— …остановился на этой теме, поскольку книги об Иисусе пользуются таким огромным спросом, — звучал прерывающийся голос Тео Гриппина. — Взять… э… тот же «Код да Вин…» об Иисусе. Взять… э… Иисусе.
Взять…
— Это не так просто, — артачился Нури. — Если я напортачу, нам придется все перезаписывать.
— Фигня. Вот он сидит.
— Мне телик мешает, ну.
— Вырежи паузы, Нури. Это же видеокамера, а не ракетный комплекс.
— А тем временем у нас рядом тихо себе жарятся в масле баклажаны…
— Ни минуты тишины, — стенал Нури. — Раньше здесь было тихо.
— Будет тебе скоро тишина.
— А
— Через пять минут новости.
И все продолжалось. Голос Тео Гриппина заикался взад-вперед, а словосочетания в его исповеди, такие, как «поддельные свитки» и «моя жадность», повторялись снова и снова.
— Et voilà![14]
— воскликнул шеф-повар. — Что означает по-французски «сюпэр».Руки Тео опять онемели. В этот раз его поза была не столь мучительной; если прежде его связывали в бессознательном состоянии, как куль, то сейчас он постарался принять положение, при котором только его кисти и ступни оказались вывернуты. А кроме того, перед самой записью ему разрешили помочиться в большой пластиковый стакан, так что мочевой пузырь не распирало. Зато, на его беду, он почувствовал тяжесть в желудке, хотя уже полутора суток ничего не ел.
Если он выживет и захочет написать книгу о своем плене, ему лучше не слишком распространяться на тему уро- и гастроэнтерологии, чтобы не выглядеть вторым Малхом.
— Продолжаются поиски двух мужчин, похитивших противоречивого автора, Тео Гриппина, из книжного магазина Pages в «Пенн-плаза» на Манхэттене, во вторник, — заговорила с экрана телеведущая. — Похитители, стреляя из сигнальных ружей, устроили пожар, в котором погибли три человека. Еще один мужчина, серьезно пострадавший в огне, умер сегодня утром в госпитале «Бельвью». Это литературный агент Мартин Салати. Другой инцидент произошел в местечке Плацитас под Санта-Фе, где состоялось публичное сожжение экземпляров книги Гриппина «Пятое евангелие». Мужчина начал поливать бензином груду книг, не видя, что их уже подожгли. В результате взорвалась канистра, и мужчина превратился в живой факел. Член городского совета Санта-Фе, Джон Делакрус, в связи с этим сказал следующее: «Кажется, этой книге больше подходит другое название — „Огненное евангелие“. Я обращаюсь ко всем гражданам. Пожалуйста, успокойтесь. Прочтите ее, если хотите, но не стоит из-за нее рисковать собственной жизнью. Помните, что это всего лишь книга».
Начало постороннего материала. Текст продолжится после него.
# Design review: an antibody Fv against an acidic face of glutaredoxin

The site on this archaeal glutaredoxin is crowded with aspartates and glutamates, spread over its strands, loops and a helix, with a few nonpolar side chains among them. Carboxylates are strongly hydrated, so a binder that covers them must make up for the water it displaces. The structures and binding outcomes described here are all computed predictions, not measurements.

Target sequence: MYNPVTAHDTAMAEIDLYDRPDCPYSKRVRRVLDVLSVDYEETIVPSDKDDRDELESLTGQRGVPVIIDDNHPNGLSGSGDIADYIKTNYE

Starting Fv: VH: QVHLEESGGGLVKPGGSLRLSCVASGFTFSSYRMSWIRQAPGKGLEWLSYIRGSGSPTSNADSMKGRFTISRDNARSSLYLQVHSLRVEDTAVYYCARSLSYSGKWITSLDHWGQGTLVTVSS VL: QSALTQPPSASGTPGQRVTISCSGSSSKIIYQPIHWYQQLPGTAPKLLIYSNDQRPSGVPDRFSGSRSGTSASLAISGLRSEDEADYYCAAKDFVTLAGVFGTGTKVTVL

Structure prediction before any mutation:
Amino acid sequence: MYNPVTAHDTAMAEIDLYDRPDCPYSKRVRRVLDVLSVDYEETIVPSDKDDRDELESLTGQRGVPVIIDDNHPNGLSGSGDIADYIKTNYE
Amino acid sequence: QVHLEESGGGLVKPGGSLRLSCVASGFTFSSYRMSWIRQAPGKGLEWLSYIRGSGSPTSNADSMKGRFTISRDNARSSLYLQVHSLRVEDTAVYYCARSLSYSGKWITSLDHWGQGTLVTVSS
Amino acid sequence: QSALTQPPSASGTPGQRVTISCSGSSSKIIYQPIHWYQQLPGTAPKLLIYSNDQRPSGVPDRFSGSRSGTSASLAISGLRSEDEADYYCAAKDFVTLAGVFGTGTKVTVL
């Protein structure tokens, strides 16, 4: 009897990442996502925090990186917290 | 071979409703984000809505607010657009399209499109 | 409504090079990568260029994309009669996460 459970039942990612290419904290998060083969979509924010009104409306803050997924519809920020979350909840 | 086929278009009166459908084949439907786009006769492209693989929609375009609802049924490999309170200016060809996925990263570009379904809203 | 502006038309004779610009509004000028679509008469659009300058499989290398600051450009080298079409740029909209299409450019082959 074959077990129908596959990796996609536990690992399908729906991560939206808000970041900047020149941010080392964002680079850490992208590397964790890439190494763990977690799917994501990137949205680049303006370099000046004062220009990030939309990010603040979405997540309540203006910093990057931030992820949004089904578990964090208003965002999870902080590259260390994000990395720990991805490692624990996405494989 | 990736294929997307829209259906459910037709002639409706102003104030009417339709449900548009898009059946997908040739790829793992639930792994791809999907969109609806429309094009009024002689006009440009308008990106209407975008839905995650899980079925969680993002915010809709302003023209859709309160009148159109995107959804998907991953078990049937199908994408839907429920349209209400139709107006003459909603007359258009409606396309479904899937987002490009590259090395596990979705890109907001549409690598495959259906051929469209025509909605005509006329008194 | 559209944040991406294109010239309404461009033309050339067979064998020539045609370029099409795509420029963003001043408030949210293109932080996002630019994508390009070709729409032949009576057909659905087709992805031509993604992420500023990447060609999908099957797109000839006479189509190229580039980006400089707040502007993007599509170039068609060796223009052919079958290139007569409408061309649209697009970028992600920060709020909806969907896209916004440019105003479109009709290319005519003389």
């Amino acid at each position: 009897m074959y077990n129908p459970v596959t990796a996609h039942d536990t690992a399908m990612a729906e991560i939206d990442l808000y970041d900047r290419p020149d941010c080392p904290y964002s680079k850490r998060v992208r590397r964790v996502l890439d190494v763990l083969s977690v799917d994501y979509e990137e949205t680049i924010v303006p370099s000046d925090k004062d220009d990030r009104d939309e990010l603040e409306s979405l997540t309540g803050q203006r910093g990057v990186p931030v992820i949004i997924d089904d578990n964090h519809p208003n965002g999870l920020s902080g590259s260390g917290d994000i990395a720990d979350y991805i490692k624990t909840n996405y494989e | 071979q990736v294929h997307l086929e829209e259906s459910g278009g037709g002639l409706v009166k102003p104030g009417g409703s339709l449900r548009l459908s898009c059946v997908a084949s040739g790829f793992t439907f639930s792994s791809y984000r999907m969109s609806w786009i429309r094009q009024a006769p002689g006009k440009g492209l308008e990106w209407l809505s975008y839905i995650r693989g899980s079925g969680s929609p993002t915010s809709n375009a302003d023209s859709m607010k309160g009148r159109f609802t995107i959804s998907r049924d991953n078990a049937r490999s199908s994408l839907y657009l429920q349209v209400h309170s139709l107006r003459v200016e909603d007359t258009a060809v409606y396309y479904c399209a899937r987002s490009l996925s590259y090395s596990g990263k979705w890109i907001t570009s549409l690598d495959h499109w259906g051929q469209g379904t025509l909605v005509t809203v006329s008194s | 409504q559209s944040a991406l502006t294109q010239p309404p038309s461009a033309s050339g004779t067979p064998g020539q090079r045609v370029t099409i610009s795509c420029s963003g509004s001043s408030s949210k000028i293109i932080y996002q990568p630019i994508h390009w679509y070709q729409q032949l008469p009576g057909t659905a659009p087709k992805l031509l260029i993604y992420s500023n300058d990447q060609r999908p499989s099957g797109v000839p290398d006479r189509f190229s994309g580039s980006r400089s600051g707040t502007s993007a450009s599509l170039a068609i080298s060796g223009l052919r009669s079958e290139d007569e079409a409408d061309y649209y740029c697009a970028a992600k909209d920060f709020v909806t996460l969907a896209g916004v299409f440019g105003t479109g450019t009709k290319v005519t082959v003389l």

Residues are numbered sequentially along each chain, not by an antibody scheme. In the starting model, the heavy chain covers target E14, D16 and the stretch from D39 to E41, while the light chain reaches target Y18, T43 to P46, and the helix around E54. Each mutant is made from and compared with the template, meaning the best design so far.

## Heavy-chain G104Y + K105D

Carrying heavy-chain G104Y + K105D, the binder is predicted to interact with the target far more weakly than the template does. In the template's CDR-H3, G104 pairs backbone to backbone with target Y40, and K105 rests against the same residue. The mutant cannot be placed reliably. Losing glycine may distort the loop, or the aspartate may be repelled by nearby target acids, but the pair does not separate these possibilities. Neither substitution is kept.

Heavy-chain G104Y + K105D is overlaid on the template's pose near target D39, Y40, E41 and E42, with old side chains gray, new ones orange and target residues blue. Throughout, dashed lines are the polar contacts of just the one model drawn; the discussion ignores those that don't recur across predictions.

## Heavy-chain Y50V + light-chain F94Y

— Зачем ты выключил? — спросил белокожий.
— Мы все услышали.
— Ладно, Нури. Будь по-твоему.
Пауза. Потом послышалось шипенье — это открыли бутылку «Пепси».
— Зря мы сожгли этих людей, — сказал Нури.
— Никого мы не сжигали. Просто вспыхнул пожар. Случайно.
— Зря мы сожгли этих людей, — повторил Нури. В его тоне не чувствовалось какой-то особой муки или напора, скорее глубокое, давно вынашиваемое сожаление человека, который когда-то давно продал все свои детские игрушки, и теперь ему их не хватало.
— Это сторонники Гриппина, — возразил белокожий. — Они уселись у него в ногах.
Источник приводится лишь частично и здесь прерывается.